To solve the problem step by step, we need to analyze the function \( f(x) = \frac{1}{1+x} \) and the nested function \( g(x, n) = f(f(f(...(x)))) \) where \( f \) is applied \( n \) times. We want to find the limit of \( g(x, n) \) as \( n \) approaches infinity, specifically at \( x = 1 \). ### Step 1: Define the function and find its first few iterations We start with the function: \[ f(x) = \frac{1}{1+x} \] Now we compute \( g(x, 1) \): \[ g(x, 1) = f(x) = \frac{1}{1+x} \] Next, we compute \( g(x, 2) \): \[ g(x, 2) = f(f(x)) = f\left(\frac{1}{1+x}\right) = \frac{1}{1 + \frac{1}{1+x}} = \frac{1+x}{2+x} \] Now compute \( g(x, 3) \): \[ g(x, 3) = f(g(x, 2)) = f\left(\frac{1+x}{2+x}\right) = \frac{1}{1 + \frac{1+x}{2+x}} = \frac{2+x}{3+2x} \] ### Step 2: Find the limit as \( n \to \infty \) We want to find: \[ \lim_{n \to \infty} g(1, n) \] First, we substitute \( x = 1 \) into our expressions: - For \( g(1, 1) \): \[ g(1, 1) = f(1) = \frac{1}{1+1} = \frac{1}{2} \] - For \( g(1, 2) \): \[ g(1, 2) = f(f(1)) = f\left(\frac{1}{2}\right) = \frac{1}{1+\frac{1}{2}} = \frac{2}{3} \] - For \( g(1, 3) \): \[ g(1, 3) = f(g(1, 2)) = f\left(\frac{2}{3}\right) = \frac{1}{1+\frac{2}{3}} = \frac{3}{5} \] ### Step 3: Establish a pattern and find the limit We observe that: - \( g(1, 1) = \frac{1}{2} \) - \( g(1, 2) = \frac{2}{3} \) - \( g(1, 3) = \frac{3}{5} \) It appears that \( g(1, n) \) is approaching a limit.

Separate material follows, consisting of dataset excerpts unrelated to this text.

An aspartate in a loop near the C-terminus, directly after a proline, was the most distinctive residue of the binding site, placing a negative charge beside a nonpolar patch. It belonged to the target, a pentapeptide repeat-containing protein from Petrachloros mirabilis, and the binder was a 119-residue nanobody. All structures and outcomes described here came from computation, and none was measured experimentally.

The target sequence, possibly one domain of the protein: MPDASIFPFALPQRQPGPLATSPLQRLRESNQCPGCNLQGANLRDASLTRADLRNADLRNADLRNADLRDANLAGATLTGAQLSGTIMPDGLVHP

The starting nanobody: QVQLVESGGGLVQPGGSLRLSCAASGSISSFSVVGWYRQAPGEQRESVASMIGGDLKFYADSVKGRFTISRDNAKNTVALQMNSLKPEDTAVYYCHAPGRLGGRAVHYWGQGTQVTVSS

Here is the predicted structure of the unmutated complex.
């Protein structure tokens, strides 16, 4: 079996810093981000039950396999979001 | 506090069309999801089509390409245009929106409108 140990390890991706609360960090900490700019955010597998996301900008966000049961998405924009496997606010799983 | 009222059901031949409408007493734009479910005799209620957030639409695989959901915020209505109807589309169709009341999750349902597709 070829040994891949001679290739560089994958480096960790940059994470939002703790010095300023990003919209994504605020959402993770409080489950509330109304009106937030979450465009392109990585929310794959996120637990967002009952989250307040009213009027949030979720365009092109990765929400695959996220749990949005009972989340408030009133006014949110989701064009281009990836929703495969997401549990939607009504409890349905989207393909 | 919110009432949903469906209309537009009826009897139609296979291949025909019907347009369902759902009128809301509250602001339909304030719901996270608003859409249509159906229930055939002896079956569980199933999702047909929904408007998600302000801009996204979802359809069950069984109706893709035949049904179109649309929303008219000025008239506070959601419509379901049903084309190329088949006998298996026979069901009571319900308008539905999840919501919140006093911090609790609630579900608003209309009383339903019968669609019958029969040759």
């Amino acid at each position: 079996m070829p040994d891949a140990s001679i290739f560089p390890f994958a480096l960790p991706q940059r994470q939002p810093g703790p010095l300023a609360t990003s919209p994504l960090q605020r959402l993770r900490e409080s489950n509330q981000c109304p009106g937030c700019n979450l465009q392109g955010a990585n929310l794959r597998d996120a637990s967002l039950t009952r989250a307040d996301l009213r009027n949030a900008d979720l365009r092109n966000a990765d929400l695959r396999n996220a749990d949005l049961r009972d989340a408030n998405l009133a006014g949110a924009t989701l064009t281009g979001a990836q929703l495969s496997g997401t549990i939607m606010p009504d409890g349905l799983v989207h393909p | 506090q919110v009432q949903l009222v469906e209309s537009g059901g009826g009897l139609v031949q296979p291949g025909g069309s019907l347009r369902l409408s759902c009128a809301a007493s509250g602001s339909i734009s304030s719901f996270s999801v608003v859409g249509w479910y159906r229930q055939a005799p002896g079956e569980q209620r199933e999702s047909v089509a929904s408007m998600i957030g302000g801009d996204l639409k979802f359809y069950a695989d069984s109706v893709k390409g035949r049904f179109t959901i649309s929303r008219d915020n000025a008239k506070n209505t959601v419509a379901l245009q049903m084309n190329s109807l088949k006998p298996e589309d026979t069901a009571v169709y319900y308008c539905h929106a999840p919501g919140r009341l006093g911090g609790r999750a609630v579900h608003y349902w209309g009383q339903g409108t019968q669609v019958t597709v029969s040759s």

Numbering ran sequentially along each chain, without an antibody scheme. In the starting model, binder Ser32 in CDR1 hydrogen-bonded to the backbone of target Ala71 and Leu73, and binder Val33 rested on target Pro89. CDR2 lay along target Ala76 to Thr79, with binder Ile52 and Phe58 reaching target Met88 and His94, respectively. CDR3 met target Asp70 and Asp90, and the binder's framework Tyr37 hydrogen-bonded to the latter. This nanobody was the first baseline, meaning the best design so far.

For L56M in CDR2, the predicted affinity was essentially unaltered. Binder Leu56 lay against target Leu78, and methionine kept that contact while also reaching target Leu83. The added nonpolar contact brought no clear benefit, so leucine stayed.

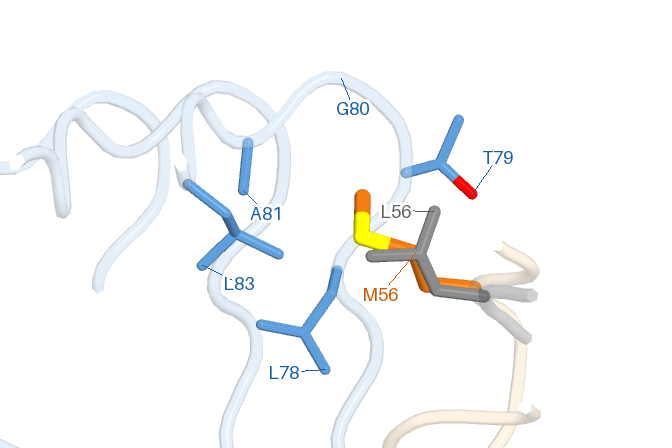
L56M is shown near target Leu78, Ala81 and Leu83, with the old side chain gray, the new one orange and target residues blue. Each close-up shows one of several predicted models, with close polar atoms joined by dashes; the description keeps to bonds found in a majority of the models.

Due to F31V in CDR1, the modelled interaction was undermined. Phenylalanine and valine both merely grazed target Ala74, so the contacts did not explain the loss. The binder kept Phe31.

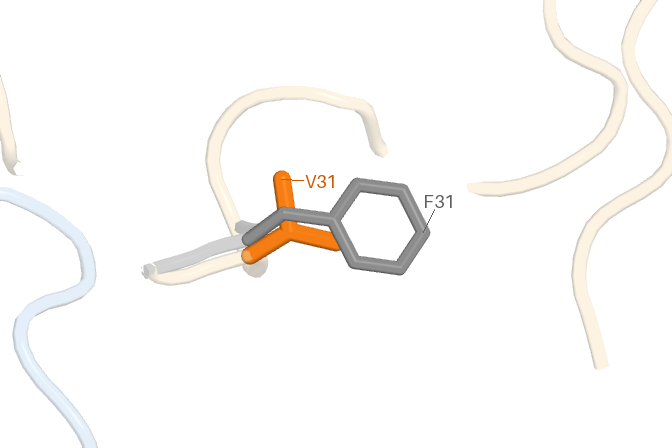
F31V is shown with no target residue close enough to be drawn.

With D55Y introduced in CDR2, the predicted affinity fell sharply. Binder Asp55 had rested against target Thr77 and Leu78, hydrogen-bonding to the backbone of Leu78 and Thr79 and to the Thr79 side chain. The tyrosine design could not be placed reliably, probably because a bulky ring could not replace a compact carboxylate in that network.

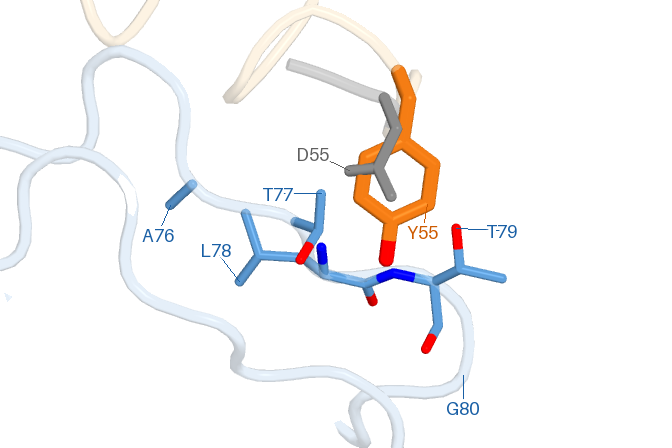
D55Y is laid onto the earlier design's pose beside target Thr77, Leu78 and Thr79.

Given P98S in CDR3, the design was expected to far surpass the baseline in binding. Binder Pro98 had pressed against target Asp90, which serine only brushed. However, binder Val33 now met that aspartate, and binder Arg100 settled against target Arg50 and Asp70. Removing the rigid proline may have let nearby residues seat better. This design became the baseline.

Let's denote this limit as \( y \): \[ y = \lim_{n \to \infty} g(1, n) \] From the functional form, we can derive: \[ y = f(y) = \frac{1}{1+y} \] Multiplying both sides by \( 1+y \): \[ y(1+y) = 1 \implies y^2 + y - 1 = 0 \] ### Step 4: Solve the quadratic equation Using the quadratic formula: \[ y = \frac{-b \pm \sqrt{b^2 - 4ac}}{2a} = \frac{-1 \pm \sqrt{1^2 - 4 \cdot 1 \cdot (-1)}}{2 \cdot 1} = \frac{-1 \pm \sqrt{5}}{2} \] Since \( y \) must be positive, we take: \[ y = \frac{-1 + \sqrt{5}}{2} \] ### Final Answer Thus, the limit is: \[ \lim_{n \to \infty} g(1, n) = \frac{-1 + \sqrt{5}}{2} \]